EFFECTS OF THE INVENTION As described above, according to the present invention, the circuit test device is provided in series in the interface transmission line connecting the network device and the terminal device, and the signal transmitted from the network device to the terminal device is provided therein. Of the signal transmitted from the terminal device to the network device in the same manner as the first system that separates the D channel signal from the Since it has two systems, the second system for processing the D channel portion, it is possible to test the compatibility of communication protocols.

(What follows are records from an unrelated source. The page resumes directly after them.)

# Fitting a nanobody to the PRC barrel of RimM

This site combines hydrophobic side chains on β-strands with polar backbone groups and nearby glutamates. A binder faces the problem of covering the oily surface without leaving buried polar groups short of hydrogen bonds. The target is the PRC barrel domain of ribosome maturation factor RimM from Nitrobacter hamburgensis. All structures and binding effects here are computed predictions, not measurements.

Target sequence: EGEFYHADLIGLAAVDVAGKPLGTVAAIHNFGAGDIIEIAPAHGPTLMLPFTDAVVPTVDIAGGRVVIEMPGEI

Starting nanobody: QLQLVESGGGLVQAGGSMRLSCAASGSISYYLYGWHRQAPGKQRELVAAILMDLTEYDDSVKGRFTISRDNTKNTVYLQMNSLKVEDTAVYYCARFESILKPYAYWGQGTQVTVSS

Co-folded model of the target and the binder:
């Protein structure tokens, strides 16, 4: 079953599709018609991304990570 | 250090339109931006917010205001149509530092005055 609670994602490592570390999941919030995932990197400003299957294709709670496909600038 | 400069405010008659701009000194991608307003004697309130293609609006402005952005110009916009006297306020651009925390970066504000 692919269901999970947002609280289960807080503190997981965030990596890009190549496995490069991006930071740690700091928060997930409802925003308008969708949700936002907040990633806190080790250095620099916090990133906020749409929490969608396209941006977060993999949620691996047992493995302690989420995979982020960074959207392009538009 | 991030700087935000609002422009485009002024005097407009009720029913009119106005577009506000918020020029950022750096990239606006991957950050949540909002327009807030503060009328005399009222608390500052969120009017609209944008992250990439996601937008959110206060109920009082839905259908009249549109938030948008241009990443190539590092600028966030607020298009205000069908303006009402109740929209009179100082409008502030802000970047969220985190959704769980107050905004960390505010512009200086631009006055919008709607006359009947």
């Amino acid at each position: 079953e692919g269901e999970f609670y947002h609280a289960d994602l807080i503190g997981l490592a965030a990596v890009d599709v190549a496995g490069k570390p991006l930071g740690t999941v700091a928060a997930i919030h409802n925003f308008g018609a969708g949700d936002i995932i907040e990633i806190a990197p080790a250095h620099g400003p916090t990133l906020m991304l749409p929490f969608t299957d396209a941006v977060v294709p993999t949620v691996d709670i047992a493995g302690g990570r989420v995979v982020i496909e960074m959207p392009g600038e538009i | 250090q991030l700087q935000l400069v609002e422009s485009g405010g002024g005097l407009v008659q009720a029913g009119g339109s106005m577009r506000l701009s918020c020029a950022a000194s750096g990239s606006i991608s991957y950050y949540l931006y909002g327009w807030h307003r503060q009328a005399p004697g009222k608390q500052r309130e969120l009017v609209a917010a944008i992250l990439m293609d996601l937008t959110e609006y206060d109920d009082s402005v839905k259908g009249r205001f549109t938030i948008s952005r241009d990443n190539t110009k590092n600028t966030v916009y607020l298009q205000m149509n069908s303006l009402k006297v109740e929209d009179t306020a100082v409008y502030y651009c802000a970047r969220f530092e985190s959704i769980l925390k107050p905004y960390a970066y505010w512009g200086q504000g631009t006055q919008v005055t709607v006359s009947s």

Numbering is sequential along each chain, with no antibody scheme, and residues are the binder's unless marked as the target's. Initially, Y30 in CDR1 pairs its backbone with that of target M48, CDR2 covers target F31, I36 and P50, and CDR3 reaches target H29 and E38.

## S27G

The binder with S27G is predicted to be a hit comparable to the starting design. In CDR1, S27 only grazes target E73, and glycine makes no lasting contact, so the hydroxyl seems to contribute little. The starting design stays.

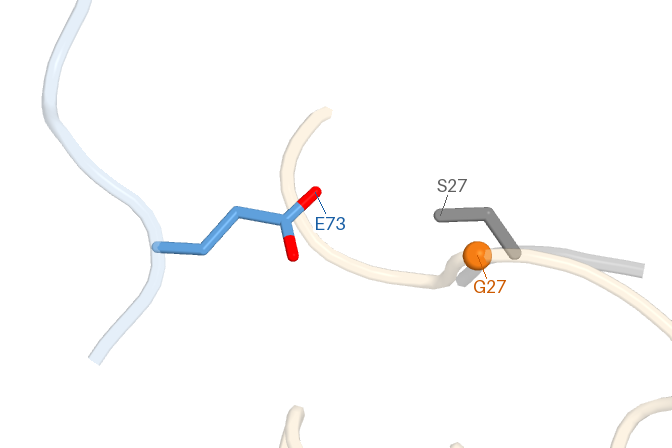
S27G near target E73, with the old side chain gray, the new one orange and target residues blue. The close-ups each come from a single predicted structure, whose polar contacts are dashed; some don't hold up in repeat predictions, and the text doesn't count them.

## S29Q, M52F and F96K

[Brief description of drawings]

FIG. 1 is a block diagram of an embodiment of the line test apparatus of the present invention, and FIGS. 2 and 3 are block diagrams of a conventional line test apparatus, respectively. 1 ... Line test device, 2 ... Network device, 3 ... Terminal device,
4 ... Down line, 5 ... Up line, 39 ... First frame receiving circuit, 40 ... First processing circuit, 41 ... Memory, 42
...... Processor, 43 ...... Second processing circuit, 44 ...... First frame transmitting circuit, 47 ...... Second frame receiving circuit, 48
...... Second frame transmission circuit.

Claims (1)

(57) [Claims] 1. A line test device which is installed in series on an interface transmission line connecting a network device and a terminal device, and receives a signal from the network device to generate a D channel, two B channels and a timing signal. A first frame receiving circuit that separates in frame synchronization; a second frame receiving circuit that receives a signal from a terminal device and separates the D channel, two B channels, and timing signals in frame synchronization; A first processing circuit for performing frame processing at the data link level defined by the ISDN user / network interface on the D channel signal separated by the first frame receiving circuit, and a D channel separated by the second frame receiving circuit Second processing for data link level frame processing specified by ISDN user / network interface for signals
Processing circuit, a memory for storing signals processed by the first and second processing circuits, and a signal processed by the second processing circuit are read from the memory and defined by the ISDN user network interface. A terminal device that multiplexes a D channel signal subjected to data link level frame processing and two B channel signals separated by a first frame receiving circuit based on a timing signal separated by a first frame receiving circuit A first frame transmission circuit for transmitting to
The signal processed by the processing circuit of No. 2 is read from the memory, and the D channel signal subjected to the frame processing at the data link level defined by the ISDN user / network interface and the two separated by the second frame receiving circuit. A second channel that multiplexes the B channel signal with the timing signal separated by the second frame receiving circuit and transmits the multiplexed signal to the network device.
Of the frame transmission circuit, the first and second processing circuits, and a processor for controlling reading from the memory and processing for the contents of the memory.